Data for the task START
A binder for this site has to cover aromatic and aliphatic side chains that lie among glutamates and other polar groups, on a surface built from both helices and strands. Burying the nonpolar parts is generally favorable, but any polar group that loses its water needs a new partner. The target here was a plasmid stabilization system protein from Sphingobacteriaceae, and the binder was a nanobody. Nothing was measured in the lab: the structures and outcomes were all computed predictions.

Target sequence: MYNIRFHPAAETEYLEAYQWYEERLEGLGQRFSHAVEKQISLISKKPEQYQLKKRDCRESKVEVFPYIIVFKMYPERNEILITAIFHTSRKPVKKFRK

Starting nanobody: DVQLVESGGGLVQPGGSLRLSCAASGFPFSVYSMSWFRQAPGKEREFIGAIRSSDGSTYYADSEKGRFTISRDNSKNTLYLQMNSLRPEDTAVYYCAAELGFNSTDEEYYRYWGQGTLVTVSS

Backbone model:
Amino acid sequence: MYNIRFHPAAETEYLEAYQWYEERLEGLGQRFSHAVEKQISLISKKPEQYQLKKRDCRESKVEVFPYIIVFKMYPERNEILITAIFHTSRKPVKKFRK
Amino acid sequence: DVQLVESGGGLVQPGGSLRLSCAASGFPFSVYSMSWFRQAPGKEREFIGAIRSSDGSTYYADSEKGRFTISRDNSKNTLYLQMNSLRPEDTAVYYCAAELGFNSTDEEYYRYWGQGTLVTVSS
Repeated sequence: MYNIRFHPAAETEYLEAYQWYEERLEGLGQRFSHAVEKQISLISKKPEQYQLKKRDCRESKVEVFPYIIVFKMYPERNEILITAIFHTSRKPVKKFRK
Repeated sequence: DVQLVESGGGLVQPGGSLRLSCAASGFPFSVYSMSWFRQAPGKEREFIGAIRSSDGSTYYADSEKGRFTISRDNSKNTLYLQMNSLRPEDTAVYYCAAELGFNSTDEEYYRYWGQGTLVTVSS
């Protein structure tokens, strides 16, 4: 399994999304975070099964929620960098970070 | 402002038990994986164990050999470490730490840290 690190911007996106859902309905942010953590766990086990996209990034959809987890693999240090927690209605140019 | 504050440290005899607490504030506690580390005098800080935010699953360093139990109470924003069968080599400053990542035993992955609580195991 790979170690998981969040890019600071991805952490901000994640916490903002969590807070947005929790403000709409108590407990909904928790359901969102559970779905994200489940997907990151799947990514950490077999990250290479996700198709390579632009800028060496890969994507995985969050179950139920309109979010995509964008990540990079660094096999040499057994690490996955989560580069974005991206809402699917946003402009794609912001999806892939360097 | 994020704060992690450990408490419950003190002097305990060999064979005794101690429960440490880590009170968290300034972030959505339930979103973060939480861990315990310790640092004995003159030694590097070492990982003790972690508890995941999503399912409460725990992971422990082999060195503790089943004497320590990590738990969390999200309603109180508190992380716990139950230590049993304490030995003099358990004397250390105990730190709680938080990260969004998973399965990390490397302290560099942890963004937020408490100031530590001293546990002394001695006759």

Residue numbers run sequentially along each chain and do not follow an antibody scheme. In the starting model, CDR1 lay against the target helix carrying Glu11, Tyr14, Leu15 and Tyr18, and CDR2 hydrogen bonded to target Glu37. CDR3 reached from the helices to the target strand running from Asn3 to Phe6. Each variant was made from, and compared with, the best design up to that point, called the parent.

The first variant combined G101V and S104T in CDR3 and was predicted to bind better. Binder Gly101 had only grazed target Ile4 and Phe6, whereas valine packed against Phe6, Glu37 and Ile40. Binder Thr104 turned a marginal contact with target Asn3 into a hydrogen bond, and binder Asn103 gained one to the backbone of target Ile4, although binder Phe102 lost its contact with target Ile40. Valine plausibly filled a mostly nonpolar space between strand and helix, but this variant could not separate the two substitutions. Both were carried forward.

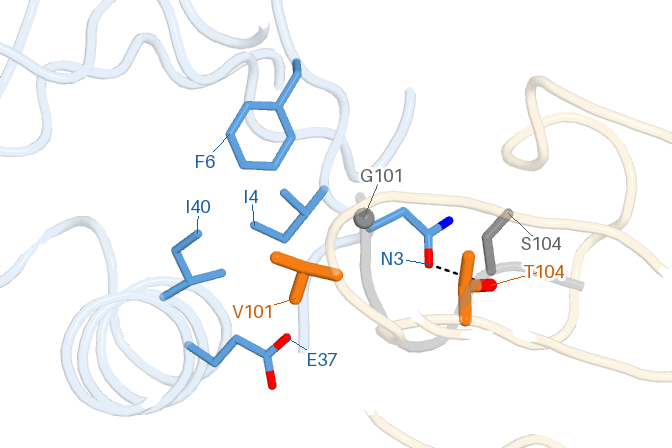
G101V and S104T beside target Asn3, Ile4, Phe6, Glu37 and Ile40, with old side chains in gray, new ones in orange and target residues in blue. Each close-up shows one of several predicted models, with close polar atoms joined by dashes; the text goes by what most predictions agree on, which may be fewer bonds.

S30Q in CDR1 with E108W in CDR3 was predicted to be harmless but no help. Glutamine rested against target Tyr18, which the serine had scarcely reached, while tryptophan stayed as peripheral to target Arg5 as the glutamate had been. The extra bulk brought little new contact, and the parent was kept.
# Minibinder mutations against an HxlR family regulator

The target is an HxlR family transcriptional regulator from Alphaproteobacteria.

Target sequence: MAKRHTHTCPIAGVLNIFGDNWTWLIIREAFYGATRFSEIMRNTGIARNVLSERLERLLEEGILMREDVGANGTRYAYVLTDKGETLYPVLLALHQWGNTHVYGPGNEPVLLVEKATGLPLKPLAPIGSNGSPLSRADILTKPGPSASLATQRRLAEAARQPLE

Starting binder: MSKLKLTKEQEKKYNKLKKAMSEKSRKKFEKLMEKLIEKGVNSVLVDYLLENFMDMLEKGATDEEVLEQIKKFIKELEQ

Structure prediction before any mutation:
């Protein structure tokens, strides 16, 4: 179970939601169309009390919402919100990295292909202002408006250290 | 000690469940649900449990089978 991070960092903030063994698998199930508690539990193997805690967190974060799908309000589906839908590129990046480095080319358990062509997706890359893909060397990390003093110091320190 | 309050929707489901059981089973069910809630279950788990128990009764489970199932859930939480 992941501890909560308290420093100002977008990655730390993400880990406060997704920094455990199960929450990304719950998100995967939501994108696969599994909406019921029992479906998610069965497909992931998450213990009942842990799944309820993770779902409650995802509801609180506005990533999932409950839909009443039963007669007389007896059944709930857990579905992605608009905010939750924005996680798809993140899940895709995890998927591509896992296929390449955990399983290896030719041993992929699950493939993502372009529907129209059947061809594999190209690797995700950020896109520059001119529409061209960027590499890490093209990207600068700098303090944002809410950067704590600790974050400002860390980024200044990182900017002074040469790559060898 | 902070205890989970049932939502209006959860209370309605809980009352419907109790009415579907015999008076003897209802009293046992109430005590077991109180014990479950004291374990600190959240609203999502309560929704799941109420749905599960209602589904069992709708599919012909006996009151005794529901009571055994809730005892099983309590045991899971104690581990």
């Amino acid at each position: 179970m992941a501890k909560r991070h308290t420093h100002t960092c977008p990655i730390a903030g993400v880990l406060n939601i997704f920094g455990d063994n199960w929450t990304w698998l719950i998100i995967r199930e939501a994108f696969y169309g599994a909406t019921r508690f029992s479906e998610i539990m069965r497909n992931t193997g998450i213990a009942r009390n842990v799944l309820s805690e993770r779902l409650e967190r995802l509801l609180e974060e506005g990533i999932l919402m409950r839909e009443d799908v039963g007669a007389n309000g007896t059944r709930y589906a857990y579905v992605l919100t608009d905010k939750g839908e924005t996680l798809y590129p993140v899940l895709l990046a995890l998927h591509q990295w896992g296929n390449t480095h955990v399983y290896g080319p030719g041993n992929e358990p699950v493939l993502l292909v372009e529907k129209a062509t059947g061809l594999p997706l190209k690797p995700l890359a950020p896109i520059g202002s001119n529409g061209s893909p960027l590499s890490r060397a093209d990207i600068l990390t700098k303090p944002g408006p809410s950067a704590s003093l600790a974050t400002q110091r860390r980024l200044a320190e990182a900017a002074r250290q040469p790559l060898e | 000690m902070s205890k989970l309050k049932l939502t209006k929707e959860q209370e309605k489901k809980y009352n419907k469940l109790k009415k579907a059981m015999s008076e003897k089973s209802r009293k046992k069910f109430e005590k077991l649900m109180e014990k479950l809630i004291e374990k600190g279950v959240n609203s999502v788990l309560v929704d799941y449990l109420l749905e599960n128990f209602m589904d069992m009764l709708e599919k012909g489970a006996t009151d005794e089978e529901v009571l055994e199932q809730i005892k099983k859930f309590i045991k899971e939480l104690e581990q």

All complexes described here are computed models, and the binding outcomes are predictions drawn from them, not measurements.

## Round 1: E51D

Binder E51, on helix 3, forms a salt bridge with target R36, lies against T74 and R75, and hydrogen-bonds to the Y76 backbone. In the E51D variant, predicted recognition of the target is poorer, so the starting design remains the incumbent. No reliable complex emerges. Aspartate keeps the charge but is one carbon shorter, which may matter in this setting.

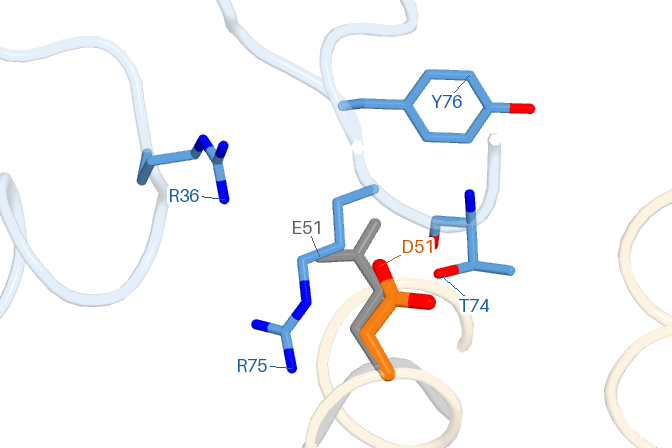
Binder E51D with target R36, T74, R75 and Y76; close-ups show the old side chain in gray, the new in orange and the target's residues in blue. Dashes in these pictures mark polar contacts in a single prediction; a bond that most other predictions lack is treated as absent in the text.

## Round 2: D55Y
Data for the task END
What to produce: Check each line above for the word "family" and copy the ones that have it.

Written reply:
# Minibinder mutations against an HxlR family regulator
The target is an HxlR family transcriptional regulator from Alphaproteobacteria.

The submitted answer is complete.